The District has had an unconventional relationship to race and wealth throughout its history, from being a slaveholding territory with small enclaves of freedmen to earning the “Chocolate City” moniker in the mid-20th century. Although the city has long boasted a thriving Black middle class, it is also no exception to historic attempts to suppress wealth-building, such as the reparations that city slaveowners were remitted after emancipation in 1862, redlining and aggressive urban renewal initiatives.
“Black people in DC have faced more than two centuries of deliberately constructed barriers to wealth building, and some of the highest barriers were embedded by design in federal law,” the report states.
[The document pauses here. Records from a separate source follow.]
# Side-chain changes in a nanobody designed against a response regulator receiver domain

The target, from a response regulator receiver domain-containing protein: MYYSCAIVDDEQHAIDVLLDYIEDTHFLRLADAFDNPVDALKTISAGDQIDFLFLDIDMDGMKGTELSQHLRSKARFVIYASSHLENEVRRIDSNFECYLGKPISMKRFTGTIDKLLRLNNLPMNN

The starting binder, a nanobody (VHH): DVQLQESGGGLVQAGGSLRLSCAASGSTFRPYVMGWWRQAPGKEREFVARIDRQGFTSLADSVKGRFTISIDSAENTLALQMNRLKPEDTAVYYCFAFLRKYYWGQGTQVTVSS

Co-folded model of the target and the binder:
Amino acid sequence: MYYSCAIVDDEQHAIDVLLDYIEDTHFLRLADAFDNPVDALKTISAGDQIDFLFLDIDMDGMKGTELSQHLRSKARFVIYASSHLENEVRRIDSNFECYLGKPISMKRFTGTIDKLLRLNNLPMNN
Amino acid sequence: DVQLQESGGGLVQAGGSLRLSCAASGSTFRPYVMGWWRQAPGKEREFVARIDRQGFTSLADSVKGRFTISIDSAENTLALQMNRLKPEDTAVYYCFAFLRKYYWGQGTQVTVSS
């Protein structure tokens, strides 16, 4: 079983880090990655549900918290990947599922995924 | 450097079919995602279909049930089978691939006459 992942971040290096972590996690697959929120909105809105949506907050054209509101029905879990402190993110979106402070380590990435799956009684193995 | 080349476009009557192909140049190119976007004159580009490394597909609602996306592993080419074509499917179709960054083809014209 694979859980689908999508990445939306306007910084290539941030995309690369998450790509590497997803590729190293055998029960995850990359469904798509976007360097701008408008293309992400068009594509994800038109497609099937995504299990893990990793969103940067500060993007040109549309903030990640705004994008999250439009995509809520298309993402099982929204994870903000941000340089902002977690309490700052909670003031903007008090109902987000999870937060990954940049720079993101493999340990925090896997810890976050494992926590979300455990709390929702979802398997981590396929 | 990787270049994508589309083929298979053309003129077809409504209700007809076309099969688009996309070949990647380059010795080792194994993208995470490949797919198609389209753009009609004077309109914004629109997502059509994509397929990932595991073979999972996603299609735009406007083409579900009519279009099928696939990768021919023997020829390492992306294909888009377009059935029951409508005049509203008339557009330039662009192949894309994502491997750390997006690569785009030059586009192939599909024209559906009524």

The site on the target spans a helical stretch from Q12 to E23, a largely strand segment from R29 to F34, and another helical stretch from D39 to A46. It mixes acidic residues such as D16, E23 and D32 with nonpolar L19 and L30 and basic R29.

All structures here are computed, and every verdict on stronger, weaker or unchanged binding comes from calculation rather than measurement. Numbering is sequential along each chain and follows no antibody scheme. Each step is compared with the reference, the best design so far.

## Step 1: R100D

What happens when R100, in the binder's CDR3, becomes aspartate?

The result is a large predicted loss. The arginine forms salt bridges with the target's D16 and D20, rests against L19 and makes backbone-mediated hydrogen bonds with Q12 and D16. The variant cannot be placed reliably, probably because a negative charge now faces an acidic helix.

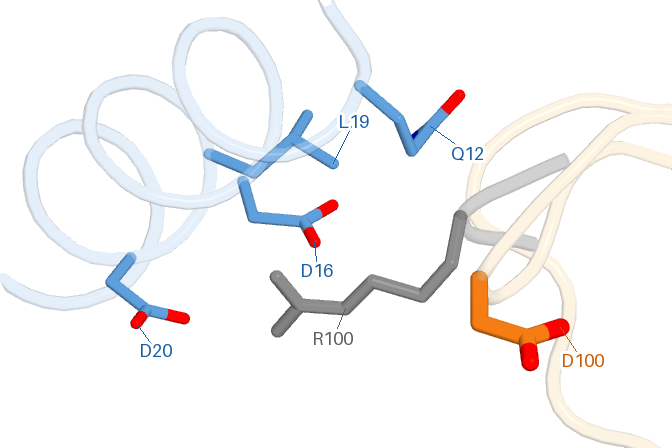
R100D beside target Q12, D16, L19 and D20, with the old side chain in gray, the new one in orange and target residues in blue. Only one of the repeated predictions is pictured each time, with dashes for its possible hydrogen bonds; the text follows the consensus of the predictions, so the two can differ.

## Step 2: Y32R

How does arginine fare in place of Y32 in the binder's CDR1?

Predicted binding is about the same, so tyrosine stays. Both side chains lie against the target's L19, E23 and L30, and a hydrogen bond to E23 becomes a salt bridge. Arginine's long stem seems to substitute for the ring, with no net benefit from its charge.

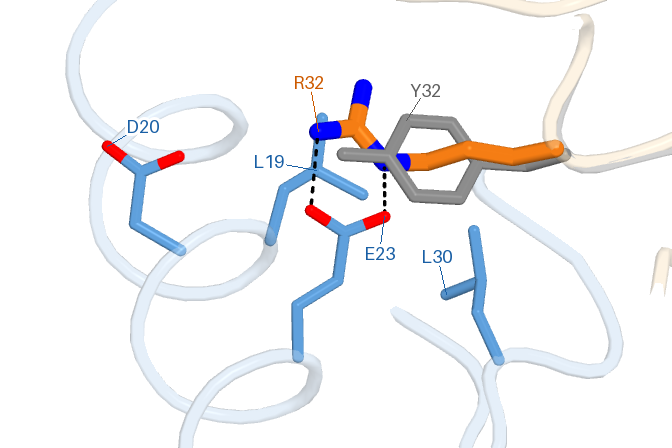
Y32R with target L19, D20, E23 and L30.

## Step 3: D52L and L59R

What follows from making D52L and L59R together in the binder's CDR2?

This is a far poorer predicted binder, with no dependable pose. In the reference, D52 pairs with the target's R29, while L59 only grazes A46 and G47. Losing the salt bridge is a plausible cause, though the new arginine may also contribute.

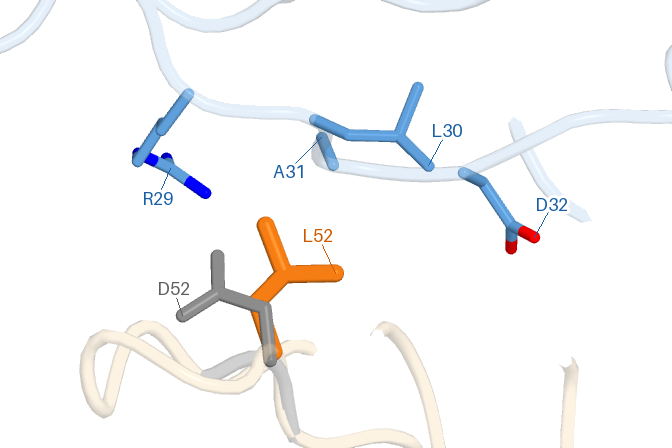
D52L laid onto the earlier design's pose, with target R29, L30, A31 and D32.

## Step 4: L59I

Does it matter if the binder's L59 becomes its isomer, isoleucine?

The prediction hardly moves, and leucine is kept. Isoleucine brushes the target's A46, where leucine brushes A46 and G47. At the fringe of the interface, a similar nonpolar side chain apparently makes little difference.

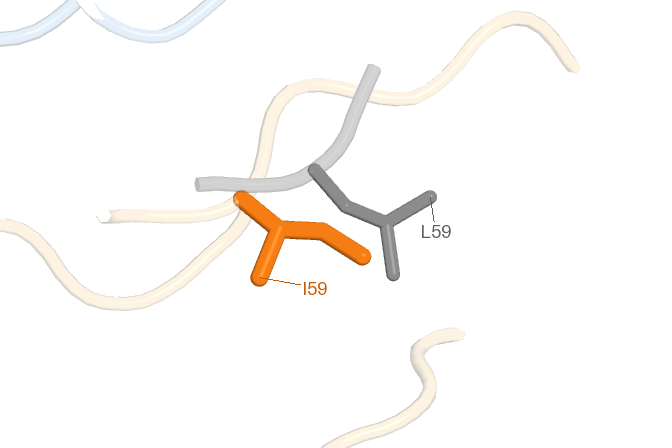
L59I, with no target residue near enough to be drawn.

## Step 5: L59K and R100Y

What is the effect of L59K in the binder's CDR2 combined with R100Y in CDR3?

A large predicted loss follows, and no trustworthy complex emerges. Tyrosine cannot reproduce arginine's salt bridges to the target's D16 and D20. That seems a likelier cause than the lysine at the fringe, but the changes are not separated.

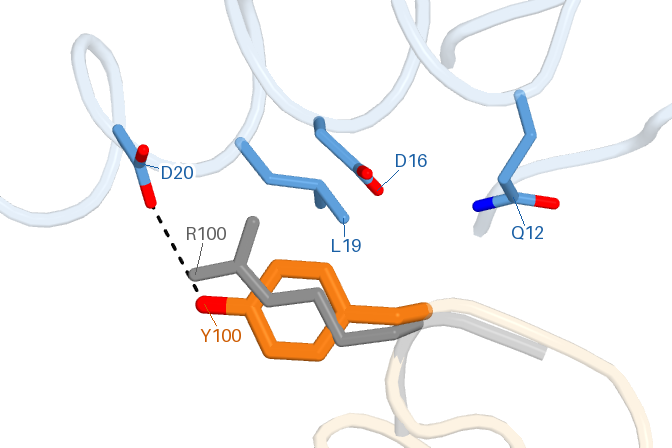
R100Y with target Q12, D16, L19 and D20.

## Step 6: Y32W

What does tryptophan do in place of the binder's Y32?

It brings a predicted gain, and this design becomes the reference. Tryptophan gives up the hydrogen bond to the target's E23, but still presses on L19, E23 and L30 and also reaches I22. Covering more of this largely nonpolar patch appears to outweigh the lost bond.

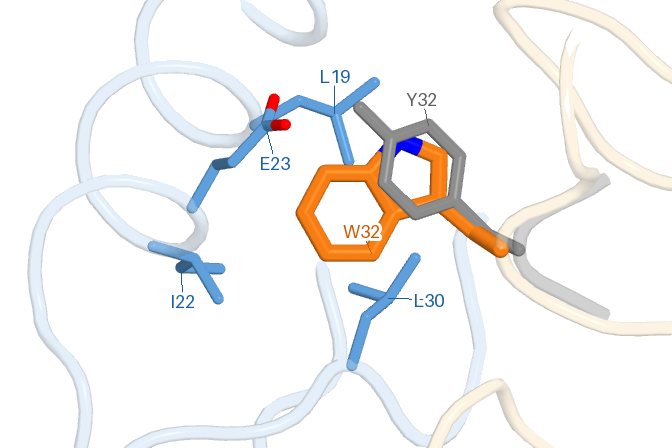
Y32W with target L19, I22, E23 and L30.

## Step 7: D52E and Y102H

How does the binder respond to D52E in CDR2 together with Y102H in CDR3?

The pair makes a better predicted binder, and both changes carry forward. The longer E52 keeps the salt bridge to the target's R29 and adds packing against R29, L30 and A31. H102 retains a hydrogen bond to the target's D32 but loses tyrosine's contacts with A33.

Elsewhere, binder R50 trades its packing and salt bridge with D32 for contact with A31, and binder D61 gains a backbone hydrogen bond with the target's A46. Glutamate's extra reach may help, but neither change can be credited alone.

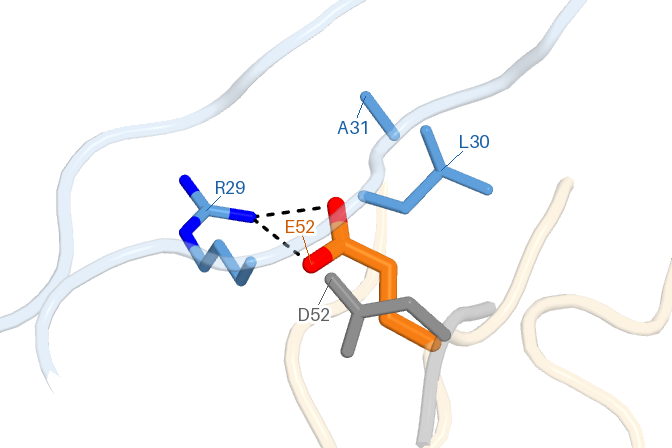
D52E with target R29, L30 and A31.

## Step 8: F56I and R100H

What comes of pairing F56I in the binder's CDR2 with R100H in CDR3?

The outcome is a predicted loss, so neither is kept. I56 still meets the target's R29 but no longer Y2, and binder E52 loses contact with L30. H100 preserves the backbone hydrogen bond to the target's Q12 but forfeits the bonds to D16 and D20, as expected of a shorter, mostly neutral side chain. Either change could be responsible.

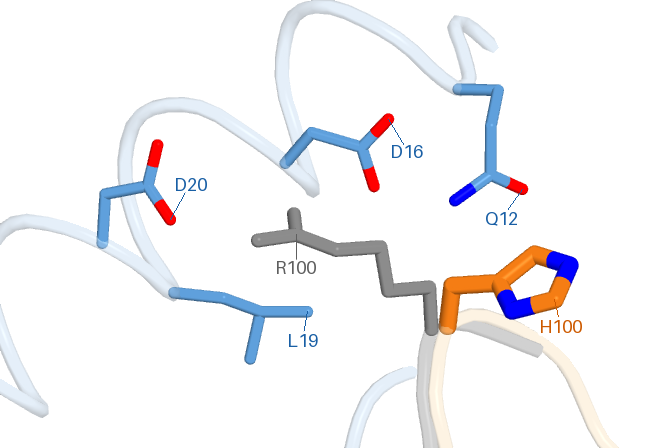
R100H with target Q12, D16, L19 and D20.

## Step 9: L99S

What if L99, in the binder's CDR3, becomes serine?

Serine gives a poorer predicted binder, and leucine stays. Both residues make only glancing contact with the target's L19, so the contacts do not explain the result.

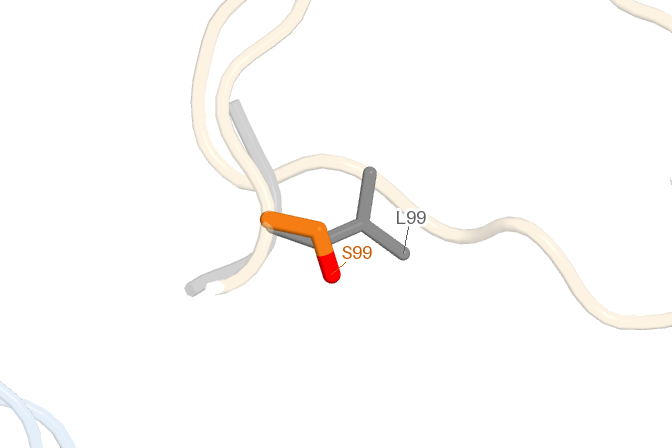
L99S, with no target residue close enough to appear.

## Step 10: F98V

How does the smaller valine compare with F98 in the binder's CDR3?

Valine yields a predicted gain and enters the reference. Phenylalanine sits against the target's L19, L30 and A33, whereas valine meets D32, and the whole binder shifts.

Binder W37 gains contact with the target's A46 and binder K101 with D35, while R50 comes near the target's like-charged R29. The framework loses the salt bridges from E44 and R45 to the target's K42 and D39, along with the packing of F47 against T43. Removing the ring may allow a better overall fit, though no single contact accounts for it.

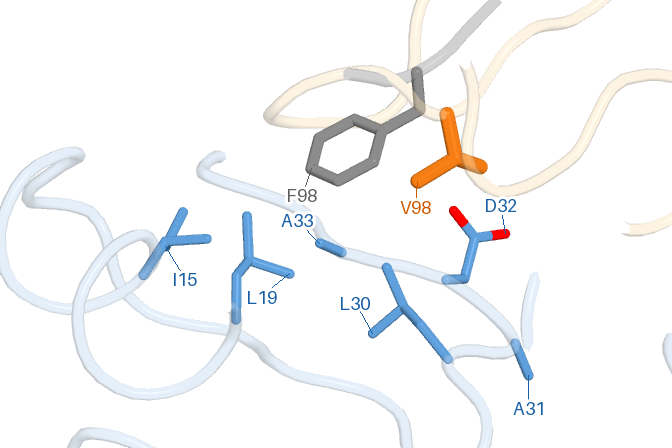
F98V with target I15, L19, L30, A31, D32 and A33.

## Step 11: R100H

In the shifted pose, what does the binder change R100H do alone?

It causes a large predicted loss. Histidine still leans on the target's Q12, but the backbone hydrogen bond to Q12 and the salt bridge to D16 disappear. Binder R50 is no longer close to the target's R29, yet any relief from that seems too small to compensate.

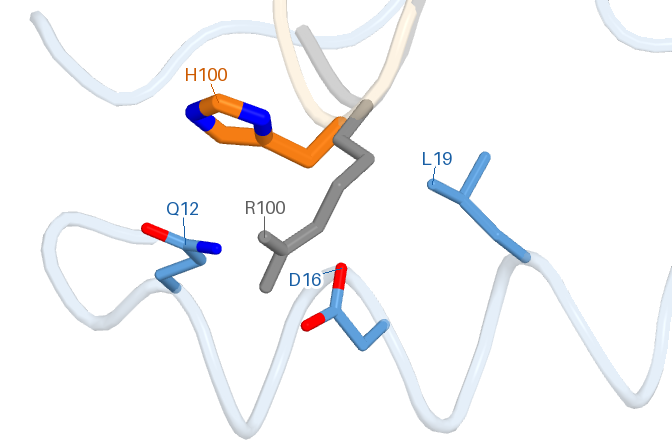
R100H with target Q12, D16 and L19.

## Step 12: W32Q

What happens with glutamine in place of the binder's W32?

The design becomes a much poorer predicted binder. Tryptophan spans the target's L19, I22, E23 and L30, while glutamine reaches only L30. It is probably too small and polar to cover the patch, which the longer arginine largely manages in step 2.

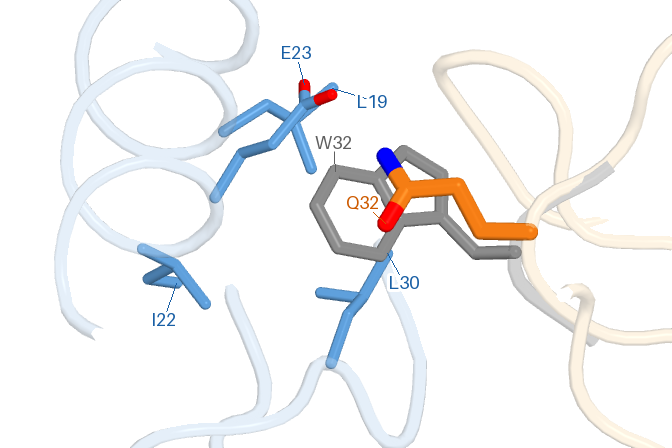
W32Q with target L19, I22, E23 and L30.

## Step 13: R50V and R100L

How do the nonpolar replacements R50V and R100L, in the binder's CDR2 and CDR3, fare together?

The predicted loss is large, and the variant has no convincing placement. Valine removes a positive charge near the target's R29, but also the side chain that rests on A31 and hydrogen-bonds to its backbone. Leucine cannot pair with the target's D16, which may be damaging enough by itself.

While the report goes into great detail about this history of demographics and structural suppression, let’s fast-forward to see some of the lingering effects noted by the study for the region.
DC’s population demographics over the past 200 years
As of 2014, Blacks were still a plurality of DC’s population at 47.7 percent, while whites comprised 35.7 percent and Latinos and Asians were 10.4 and 3.7 percent respectively. Also, the region has one of the country’s largest Black middle classes and has lower rates of unemployment across all racial categories than is seen nationally. However, when it comes to the Black population, 17.1 percent are counted as unemployed compared to 2.7 percent of whites. And the disparate dynamics don’t end there. In the region, black households have only 1 percent of white households’ net worth, or assets remaining after subtracting all debts ($3,000-$3,500 compared to $284,000).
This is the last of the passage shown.